Since you added , the TCP window scaling is just a multiplier used to overcome the initial limit of 64k for the maximum window size. This is negotiated using TCP options in the initial TCP handshake, as described in RFC 7323:

The Window Scale option negotiates fundamental parameters of the TCP session. Therefore, it is only sent during the initial handshake. Furthermore, the Window Scale option will be sent in a <SYN,ACK> segment only if the corresponding option was received in the initial <SYN> segment.

....

This option MAY be sent in an initial <SYN> segment (i.e., a segment
with the SYN bit on and the ACK bit off). If a Window Scale option
was received in the initial <SYN> segment, then this option MAY be
sent in the <SYN,ACK> segment. A Window Scale option in a segment
without a SYN bit MUST be ignored.

So this scaling factor can't be changed later. It's described further there:

The window scale extension expands the definition of the TCP window
to 30 bits and then uses an implicit scale factor to carry this
30-bit value in the 16-bit window field of the TCP header (SEG.WND in [RFC0793]). The exponent of the scale factor is carried in a TCP
option, Window Scale. This option is sent only in a segment (a segment with the SYN bit on), hence the window scale is fixed in each direction when a connection is opened.

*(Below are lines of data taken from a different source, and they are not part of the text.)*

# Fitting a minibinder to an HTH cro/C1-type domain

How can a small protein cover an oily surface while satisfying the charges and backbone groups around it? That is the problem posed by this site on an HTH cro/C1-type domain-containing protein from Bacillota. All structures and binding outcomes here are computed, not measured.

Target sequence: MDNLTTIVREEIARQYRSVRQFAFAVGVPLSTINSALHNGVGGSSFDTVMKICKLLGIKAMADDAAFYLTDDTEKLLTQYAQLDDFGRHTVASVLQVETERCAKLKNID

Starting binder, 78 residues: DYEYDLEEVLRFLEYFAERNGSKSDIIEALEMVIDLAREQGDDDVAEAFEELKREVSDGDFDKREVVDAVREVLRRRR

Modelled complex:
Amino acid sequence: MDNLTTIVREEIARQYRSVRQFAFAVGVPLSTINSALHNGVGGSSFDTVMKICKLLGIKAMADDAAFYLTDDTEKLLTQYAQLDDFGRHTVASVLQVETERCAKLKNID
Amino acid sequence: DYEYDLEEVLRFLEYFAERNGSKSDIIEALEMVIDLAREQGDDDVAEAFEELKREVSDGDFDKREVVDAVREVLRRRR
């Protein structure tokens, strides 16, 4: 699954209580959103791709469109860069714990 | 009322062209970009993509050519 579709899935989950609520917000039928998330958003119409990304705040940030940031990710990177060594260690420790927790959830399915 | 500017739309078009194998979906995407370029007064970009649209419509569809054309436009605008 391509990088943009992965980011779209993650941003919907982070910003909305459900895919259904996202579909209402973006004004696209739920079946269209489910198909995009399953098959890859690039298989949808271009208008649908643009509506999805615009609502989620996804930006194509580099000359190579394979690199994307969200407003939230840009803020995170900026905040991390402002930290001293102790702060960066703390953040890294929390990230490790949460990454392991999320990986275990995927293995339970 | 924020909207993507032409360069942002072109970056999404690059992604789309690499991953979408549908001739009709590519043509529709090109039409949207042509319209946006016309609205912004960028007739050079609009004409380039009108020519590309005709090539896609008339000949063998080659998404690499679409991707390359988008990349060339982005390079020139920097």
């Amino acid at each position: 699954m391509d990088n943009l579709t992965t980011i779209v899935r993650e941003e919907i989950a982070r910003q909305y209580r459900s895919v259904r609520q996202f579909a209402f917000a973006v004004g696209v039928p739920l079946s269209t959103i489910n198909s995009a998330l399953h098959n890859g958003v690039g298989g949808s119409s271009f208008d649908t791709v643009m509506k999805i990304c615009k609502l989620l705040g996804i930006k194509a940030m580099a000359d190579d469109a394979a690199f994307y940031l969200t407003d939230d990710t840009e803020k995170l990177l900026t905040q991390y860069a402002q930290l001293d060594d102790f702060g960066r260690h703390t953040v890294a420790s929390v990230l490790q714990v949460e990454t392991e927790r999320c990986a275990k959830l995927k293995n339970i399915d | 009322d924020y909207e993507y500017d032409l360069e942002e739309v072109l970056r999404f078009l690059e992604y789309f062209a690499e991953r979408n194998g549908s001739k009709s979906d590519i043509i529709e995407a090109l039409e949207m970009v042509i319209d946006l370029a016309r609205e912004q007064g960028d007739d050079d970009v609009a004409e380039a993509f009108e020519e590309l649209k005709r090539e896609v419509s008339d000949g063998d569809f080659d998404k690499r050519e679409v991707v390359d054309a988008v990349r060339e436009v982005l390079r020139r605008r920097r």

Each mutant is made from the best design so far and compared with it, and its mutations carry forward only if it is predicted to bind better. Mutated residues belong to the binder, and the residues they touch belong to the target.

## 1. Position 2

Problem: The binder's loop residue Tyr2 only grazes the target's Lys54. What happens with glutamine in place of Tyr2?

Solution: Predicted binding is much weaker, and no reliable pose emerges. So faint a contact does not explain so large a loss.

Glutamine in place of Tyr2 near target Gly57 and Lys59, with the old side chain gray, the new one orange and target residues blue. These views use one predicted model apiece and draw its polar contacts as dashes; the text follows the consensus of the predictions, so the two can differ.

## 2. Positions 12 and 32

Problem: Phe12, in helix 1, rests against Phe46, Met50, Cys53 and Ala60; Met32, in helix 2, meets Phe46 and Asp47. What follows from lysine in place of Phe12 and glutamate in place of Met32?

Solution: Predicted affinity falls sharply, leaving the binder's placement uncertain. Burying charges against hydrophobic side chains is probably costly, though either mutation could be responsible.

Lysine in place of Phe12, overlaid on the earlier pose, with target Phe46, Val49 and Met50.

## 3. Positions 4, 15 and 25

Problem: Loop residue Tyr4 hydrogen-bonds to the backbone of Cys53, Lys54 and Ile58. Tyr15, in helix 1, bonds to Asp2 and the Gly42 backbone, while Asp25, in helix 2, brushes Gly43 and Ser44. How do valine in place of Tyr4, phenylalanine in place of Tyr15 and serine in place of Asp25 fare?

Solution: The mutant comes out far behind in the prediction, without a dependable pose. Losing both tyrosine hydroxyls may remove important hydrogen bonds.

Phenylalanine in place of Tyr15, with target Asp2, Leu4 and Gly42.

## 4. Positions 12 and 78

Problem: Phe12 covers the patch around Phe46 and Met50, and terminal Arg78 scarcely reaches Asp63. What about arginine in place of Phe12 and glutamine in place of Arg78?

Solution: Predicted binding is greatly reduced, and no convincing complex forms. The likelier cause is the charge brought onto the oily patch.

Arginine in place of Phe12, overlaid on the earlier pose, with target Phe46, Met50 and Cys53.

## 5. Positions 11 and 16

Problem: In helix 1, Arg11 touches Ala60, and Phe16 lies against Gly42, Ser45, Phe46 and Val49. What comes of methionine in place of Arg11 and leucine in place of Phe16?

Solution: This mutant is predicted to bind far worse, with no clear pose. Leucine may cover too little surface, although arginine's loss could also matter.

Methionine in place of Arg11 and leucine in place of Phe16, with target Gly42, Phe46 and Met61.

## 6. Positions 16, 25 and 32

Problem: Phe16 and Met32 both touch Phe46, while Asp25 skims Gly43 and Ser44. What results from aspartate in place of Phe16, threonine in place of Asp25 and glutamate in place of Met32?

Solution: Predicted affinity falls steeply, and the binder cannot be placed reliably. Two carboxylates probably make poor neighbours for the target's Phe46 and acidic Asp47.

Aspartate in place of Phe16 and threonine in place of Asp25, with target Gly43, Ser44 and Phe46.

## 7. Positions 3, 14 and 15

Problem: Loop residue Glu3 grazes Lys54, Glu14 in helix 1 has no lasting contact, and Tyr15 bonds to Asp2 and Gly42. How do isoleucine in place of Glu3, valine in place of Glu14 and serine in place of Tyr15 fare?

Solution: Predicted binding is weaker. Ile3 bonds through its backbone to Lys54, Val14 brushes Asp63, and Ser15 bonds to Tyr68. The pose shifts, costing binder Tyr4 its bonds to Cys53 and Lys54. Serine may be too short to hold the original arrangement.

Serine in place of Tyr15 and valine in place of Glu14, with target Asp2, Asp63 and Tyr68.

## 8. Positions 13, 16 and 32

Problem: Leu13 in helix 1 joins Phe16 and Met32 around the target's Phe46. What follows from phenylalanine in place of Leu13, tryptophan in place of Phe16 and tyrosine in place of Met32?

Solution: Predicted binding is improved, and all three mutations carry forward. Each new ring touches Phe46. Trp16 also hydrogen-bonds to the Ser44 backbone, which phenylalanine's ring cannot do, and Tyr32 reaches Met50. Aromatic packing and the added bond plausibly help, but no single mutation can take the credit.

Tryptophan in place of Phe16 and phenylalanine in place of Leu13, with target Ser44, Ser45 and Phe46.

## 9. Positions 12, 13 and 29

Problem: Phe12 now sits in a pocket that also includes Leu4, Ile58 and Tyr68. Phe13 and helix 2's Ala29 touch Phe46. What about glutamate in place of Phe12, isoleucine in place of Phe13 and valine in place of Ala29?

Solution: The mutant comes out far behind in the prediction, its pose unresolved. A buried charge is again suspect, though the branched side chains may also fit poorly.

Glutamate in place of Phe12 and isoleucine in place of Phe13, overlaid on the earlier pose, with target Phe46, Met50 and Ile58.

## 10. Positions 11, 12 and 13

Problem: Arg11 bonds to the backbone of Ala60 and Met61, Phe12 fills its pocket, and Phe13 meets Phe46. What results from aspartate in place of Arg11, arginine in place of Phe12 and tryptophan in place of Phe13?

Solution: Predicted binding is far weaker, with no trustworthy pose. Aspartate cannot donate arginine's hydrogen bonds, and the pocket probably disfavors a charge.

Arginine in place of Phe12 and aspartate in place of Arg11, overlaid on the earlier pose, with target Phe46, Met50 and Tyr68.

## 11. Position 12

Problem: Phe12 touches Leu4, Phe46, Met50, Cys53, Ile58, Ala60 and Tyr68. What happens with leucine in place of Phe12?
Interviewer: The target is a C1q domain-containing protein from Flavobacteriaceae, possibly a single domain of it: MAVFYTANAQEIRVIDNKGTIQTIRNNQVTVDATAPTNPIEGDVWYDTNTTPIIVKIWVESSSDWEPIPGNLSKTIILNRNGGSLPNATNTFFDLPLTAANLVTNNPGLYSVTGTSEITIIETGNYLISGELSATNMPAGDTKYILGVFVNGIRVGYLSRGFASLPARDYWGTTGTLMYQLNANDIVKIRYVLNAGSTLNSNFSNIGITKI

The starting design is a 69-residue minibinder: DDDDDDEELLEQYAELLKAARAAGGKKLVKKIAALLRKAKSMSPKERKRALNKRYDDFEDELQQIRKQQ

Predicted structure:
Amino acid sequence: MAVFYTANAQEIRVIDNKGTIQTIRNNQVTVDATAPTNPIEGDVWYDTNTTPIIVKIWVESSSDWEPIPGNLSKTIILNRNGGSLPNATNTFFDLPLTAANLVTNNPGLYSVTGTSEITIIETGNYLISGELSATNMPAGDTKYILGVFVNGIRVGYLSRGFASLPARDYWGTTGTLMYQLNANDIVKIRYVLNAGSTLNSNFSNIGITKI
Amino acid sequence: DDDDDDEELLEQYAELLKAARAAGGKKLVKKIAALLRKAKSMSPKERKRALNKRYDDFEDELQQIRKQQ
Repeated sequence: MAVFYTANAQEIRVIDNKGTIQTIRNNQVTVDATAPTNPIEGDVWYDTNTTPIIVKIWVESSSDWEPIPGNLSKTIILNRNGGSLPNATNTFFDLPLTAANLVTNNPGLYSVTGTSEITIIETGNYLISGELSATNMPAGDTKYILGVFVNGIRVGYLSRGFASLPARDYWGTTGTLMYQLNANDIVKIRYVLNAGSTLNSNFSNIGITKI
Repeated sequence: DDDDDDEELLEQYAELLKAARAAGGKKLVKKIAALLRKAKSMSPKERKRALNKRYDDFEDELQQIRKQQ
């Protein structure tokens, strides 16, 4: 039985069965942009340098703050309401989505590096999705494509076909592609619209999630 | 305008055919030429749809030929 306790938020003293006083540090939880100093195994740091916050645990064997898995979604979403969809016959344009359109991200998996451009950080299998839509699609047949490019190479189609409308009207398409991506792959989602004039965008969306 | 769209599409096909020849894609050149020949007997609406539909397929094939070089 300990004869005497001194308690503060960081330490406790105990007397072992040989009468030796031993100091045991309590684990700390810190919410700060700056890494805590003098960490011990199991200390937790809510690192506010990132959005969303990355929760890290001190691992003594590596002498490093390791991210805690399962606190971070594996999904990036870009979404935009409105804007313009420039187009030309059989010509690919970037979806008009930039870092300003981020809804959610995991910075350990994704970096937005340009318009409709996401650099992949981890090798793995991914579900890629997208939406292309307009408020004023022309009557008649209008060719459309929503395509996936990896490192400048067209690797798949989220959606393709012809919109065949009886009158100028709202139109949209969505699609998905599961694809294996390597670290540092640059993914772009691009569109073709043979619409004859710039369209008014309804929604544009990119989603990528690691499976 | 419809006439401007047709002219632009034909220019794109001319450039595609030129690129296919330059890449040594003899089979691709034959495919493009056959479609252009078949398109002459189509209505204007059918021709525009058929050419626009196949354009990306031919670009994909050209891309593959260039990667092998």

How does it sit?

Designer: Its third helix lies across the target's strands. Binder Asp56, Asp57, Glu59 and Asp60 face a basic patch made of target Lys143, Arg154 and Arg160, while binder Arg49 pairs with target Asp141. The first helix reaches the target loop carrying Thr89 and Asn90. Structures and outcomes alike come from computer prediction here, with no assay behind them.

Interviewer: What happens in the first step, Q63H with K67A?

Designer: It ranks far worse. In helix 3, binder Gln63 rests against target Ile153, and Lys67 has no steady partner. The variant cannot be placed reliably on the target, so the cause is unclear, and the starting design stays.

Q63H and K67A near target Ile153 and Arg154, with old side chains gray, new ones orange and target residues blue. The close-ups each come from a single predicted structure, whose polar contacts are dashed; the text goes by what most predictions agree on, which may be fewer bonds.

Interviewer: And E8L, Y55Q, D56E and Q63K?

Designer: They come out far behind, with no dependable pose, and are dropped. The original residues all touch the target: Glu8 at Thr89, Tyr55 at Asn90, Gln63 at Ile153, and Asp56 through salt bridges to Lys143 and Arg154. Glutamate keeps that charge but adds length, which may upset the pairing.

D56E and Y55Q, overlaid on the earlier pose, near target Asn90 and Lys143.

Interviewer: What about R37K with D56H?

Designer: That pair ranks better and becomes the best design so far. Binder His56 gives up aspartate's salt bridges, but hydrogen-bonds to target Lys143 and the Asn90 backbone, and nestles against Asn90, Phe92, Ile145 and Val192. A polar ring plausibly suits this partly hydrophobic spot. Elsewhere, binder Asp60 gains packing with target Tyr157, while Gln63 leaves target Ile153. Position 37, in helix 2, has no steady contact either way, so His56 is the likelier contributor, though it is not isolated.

Here's an example of extreme and abnormal window control "abuse" from the receiver invented to delay scans used to propagate worms: Linux iptables' TARPIT add-on target, based on LaBrea's tar pit (Jim McClurg, 2001 PDF):

TARPIT
Captures and holds incoming TCP connections using no local per-connection resources.
[...] play along like a listening server, but aside from sending an ACK or RST, no data is sent. [...]
--tarpit
This mode completes a connection with the attacker but limits the window size to 0, thus keeping the attacker waiting long periods of time. While he is maintaining state of the connection and trying to continue every 60-240 seconds, we keep none, so it is very lightweight. Attempts to close the connection are ignored, forcing the remote side to time out the connection in 12-24 minutes. This mode is the default.